_Aim of the task:_
Copy out exactly, from the entries that follow, the line holding "Arg29Gln near target", the line holding "## 13. Thr24Tyr", and all lines between them, but no pictures.

━━━ Data under study

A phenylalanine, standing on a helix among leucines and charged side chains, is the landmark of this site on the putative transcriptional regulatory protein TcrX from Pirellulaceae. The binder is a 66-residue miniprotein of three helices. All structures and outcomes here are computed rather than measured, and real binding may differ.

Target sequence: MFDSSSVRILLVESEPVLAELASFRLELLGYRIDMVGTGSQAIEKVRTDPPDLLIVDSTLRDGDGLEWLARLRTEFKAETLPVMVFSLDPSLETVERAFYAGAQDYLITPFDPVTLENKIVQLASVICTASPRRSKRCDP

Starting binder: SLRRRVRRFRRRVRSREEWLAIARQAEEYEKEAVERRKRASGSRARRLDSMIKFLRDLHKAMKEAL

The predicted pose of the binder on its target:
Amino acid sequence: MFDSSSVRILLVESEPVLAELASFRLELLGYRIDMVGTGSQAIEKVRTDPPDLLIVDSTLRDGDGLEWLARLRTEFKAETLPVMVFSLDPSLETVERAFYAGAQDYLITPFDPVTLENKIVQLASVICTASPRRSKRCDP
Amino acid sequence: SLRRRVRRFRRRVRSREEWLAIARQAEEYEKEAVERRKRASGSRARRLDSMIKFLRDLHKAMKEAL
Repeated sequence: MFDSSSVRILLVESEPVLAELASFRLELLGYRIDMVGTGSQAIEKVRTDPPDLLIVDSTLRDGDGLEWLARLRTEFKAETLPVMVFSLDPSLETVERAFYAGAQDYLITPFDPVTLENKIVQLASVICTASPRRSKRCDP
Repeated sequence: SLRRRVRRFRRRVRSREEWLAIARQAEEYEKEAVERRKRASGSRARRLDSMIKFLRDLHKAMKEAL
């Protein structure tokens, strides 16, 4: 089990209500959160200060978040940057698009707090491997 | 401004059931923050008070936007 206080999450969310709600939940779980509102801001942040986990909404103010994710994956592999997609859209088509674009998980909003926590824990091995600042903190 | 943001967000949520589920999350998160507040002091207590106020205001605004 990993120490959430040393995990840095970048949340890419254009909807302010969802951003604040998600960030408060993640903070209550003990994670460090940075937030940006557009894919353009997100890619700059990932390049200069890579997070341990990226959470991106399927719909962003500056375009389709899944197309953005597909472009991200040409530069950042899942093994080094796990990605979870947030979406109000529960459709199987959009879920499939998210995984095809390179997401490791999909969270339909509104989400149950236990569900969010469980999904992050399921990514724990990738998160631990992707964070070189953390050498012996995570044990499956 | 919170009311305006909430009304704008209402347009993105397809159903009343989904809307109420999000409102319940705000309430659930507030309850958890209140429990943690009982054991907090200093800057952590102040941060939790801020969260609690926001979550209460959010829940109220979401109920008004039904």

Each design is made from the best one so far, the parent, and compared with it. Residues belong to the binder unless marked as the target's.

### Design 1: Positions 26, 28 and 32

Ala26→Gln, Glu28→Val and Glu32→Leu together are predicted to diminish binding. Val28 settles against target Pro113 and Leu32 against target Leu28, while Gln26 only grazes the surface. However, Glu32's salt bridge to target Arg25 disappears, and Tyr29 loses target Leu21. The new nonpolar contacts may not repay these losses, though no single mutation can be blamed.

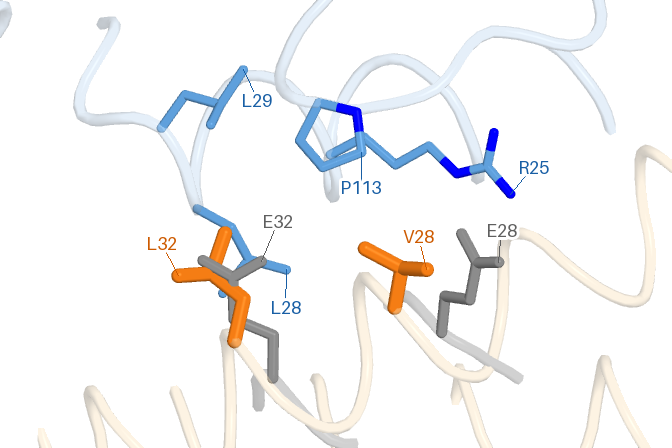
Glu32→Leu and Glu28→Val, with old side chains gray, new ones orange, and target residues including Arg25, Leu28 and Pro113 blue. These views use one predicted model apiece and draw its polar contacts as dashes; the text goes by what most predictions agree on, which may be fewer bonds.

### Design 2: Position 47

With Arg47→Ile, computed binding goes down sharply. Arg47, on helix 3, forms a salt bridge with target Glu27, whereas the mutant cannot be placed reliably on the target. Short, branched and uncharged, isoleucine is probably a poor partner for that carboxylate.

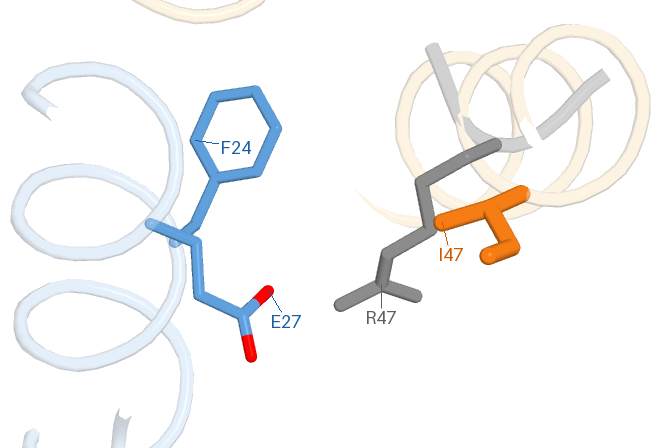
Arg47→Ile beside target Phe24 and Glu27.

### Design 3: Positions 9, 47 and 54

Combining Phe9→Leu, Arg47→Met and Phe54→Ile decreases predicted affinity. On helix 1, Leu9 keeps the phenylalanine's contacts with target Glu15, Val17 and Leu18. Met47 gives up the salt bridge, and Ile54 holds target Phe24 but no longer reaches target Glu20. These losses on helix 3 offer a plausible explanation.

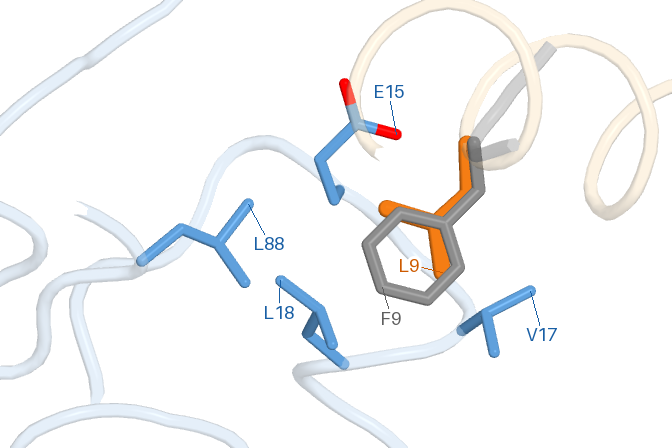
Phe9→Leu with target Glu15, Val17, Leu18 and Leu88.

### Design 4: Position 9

━━━━━━
━━━ Data under study

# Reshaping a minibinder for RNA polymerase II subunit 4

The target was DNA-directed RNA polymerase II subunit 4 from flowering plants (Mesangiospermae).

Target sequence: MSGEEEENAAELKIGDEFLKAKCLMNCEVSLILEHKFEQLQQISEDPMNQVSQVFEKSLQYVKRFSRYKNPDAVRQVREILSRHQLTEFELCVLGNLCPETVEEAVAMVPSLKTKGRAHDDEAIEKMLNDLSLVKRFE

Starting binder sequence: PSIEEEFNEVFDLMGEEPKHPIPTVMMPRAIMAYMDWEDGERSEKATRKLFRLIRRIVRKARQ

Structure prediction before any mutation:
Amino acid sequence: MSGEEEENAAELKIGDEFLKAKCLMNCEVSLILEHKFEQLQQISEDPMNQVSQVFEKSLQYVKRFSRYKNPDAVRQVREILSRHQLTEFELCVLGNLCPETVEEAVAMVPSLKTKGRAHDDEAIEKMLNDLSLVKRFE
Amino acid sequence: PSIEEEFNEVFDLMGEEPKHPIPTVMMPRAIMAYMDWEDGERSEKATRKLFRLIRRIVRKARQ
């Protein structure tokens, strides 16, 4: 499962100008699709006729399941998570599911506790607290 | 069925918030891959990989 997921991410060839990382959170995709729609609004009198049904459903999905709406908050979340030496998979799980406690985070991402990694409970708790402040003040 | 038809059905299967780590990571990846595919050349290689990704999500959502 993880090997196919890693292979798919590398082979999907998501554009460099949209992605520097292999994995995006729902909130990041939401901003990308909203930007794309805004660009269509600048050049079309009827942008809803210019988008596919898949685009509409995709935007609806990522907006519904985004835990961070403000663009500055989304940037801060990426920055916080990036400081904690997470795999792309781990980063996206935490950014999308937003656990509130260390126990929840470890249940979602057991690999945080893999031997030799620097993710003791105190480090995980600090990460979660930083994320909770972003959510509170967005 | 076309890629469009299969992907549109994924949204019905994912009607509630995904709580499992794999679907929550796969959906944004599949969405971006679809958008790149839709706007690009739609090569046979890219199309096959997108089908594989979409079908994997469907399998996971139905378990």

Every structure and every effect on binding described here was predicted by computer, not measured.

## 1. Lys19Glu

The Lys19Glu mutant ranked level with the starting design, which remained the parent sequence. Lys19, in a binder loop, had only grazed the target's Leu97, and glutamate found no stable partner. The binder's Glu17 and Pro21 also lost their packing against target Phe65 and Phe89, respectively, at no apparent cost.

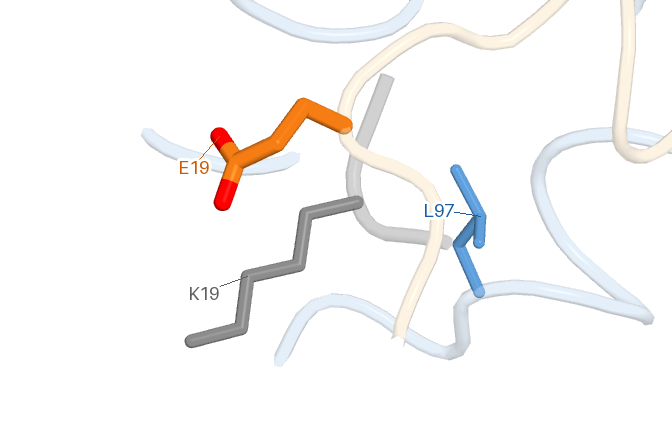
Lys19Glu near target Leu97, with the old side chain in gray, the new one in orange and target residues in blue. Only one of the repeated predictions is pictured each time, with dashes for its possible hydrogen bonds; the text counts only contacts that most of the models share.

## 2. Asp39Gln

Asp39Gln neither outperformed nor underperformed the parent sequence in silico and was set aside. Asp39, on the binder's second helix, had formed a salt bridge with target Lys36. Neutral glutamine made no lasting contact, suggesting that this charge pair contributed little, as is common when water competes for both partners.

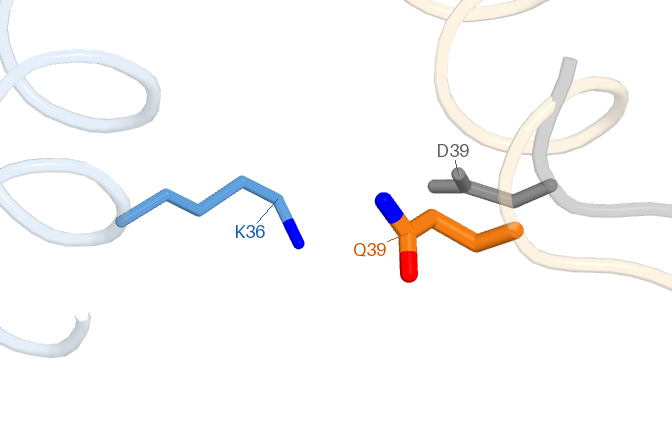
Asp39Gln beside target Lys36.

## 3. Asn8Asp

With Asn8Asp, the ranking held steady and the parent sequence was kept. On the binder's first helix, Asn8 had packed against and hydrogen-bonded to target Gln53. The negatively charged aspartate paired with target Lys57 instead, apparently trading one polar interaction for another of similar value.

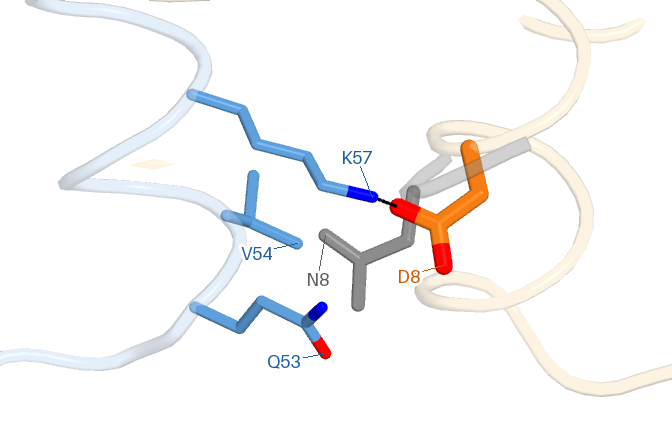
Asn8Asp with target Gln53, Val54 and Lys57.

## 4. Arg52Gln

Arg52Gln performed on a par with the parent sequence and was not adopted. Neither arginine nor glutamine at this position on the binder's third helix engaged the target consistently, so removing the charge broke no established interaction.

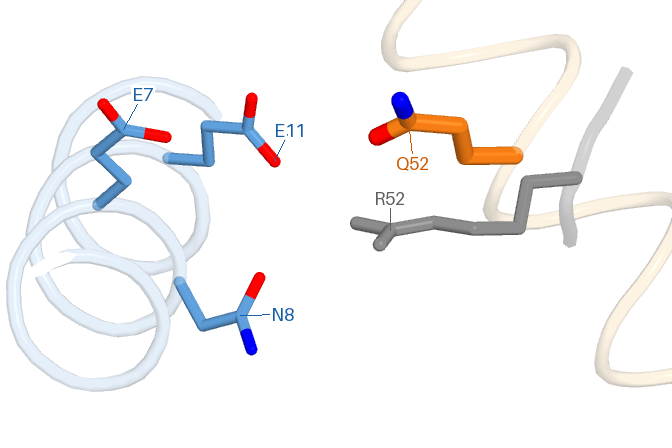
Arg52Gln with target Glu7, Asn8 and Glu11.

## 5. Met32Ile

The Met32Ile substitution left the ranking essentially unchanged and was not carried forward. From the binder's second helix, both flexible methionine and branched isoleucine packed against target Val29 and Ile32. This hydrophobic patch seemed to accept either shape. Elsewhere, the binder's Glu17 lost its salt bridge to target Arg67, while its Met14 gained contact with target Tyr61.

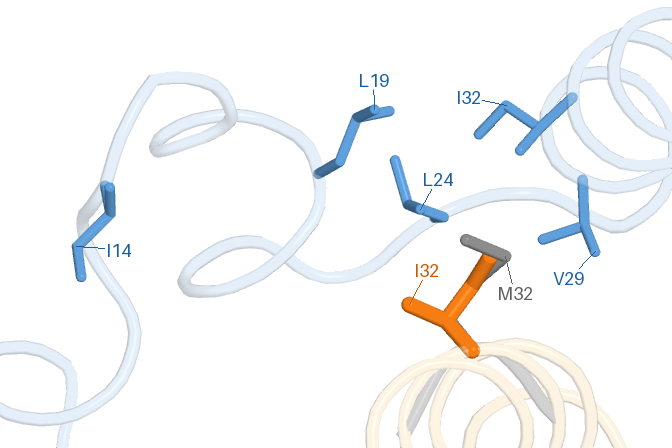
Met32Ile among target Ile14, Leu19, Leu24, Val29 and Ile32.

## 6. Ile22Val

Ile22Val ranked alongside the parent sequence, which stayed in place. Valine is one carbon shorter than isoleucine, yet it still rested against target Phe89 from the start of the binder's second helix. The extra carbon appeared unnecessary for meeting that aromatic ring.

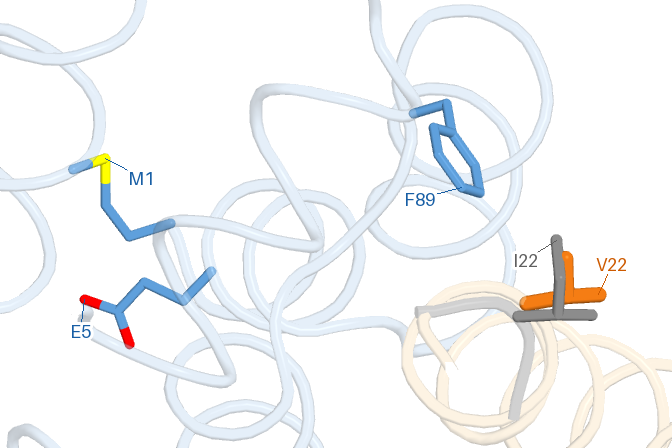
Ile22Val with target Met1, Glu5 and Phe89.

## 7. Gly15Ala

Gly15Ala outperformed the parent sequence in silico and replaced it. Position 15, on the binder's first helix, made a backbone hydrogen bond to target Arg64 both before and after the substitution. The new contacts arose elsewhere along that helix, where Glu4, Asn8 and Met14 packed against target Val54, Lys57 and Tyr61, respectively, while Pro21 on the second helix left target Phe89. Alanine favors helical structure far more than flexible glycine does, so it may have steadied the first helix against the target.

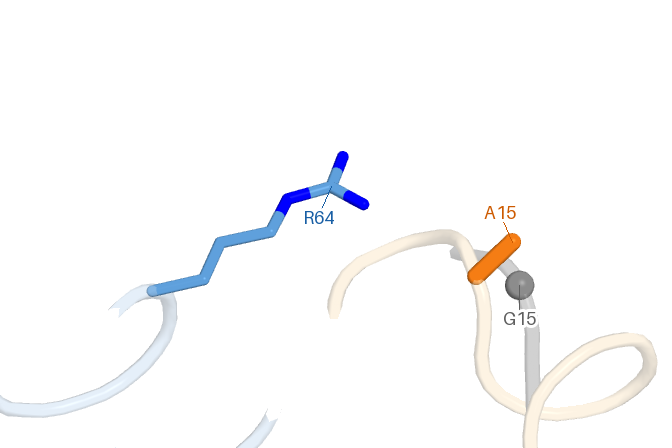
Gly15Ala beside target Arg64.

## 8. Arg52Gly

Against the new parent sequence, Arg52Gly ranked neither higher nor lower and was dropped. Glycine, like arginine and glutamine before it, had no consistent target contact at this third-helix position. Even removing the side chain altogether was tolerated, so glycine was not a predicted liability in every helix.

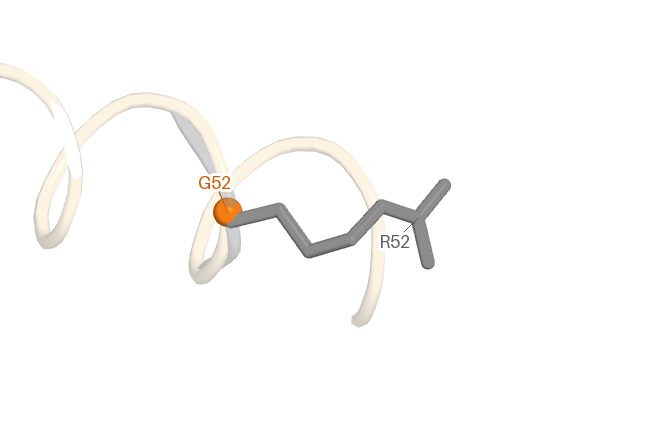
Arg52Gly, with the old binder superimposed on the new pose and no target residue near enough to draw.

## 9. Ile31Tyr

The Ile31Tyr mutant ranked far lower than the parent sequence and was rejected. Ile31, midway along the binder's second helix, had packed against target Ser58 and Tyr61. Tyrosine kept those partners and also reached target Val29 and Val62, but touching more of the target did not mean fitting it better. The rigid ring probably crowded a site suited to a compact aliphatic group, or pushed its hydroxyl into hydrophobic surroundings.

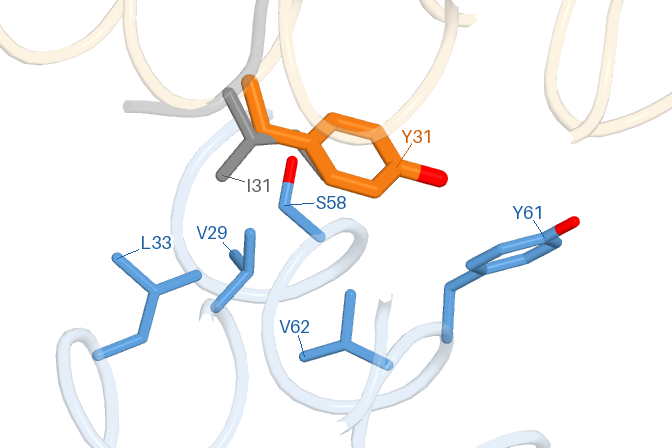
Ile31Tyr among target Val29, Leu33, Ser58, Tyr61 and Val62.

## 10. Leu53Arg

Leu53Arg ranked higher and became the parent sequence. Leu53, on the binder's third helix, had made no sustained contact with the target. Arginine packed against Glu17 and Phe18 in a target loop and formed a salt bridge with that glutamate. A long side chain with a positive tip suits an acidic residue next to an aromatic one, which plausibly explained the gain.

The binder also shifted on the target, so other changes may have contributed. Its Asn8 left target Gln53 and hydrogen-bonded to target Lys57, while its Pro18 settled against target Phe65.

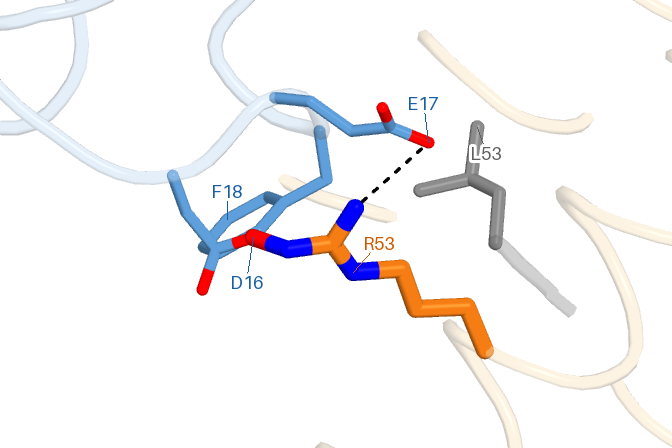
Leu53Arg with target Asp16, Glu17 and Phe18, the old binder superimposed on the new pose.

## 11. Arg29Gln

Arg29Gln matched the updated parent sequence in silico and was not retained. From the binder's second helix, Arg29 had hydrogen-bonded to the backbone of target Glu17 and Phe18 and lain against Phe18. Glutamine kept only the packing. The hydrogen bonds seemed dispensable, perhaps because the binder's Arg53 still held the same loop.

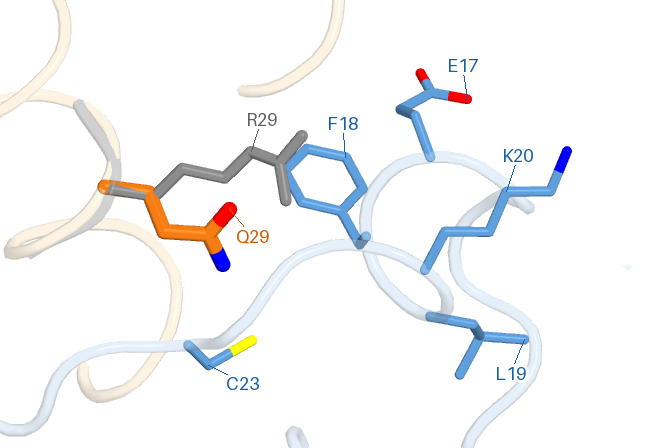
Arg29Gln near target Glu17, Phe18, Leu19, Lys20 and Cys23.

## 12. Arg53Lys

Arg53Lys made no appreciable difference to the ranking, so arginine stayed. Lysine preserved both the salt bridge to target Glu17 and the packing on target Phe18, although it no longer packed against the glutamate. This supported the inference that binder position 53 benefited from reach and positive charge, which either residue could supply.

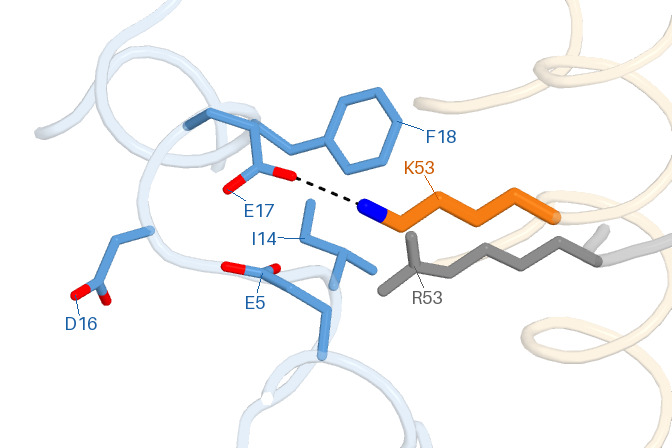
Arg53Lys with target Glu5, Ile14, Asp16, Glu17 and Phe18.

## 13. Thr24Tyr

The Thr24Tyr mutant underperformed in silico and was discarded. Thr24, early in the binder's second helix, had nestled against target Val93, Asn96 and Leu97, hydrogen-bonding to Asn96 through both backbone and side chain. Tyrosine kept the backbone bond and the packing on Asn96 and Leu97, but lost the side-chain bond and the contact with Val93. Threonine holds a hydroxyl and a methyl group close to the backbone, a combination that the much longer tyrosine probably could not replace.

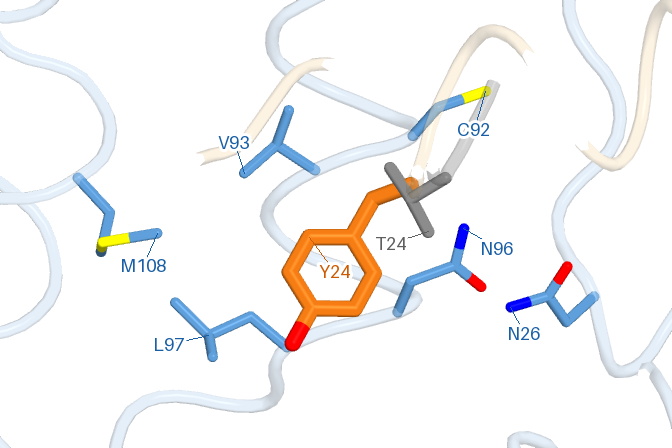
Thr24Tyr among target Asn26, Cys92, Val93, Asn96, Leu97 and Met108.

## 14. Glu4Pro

━━━━━━

_Response:_
Arg29Gln near target Glu17, Phe18, Leu19, Lys20 and Cys23.

## 12. Arg53Lys

Arg53Lys made no appreciable difference to the ranking, so arginine stayed. Lysine preserved both the salt bridge to target Glu17 and the packing on target Phe18, although it no longer packed against the glutamate. This supported the inference that binder position 53 benefited from reach and positive charge, which either residue could supply.

Arg53Lys with target Glu5, Ile14, Asp16, Glu17 and Phe18.

## 13. Thr24Tyr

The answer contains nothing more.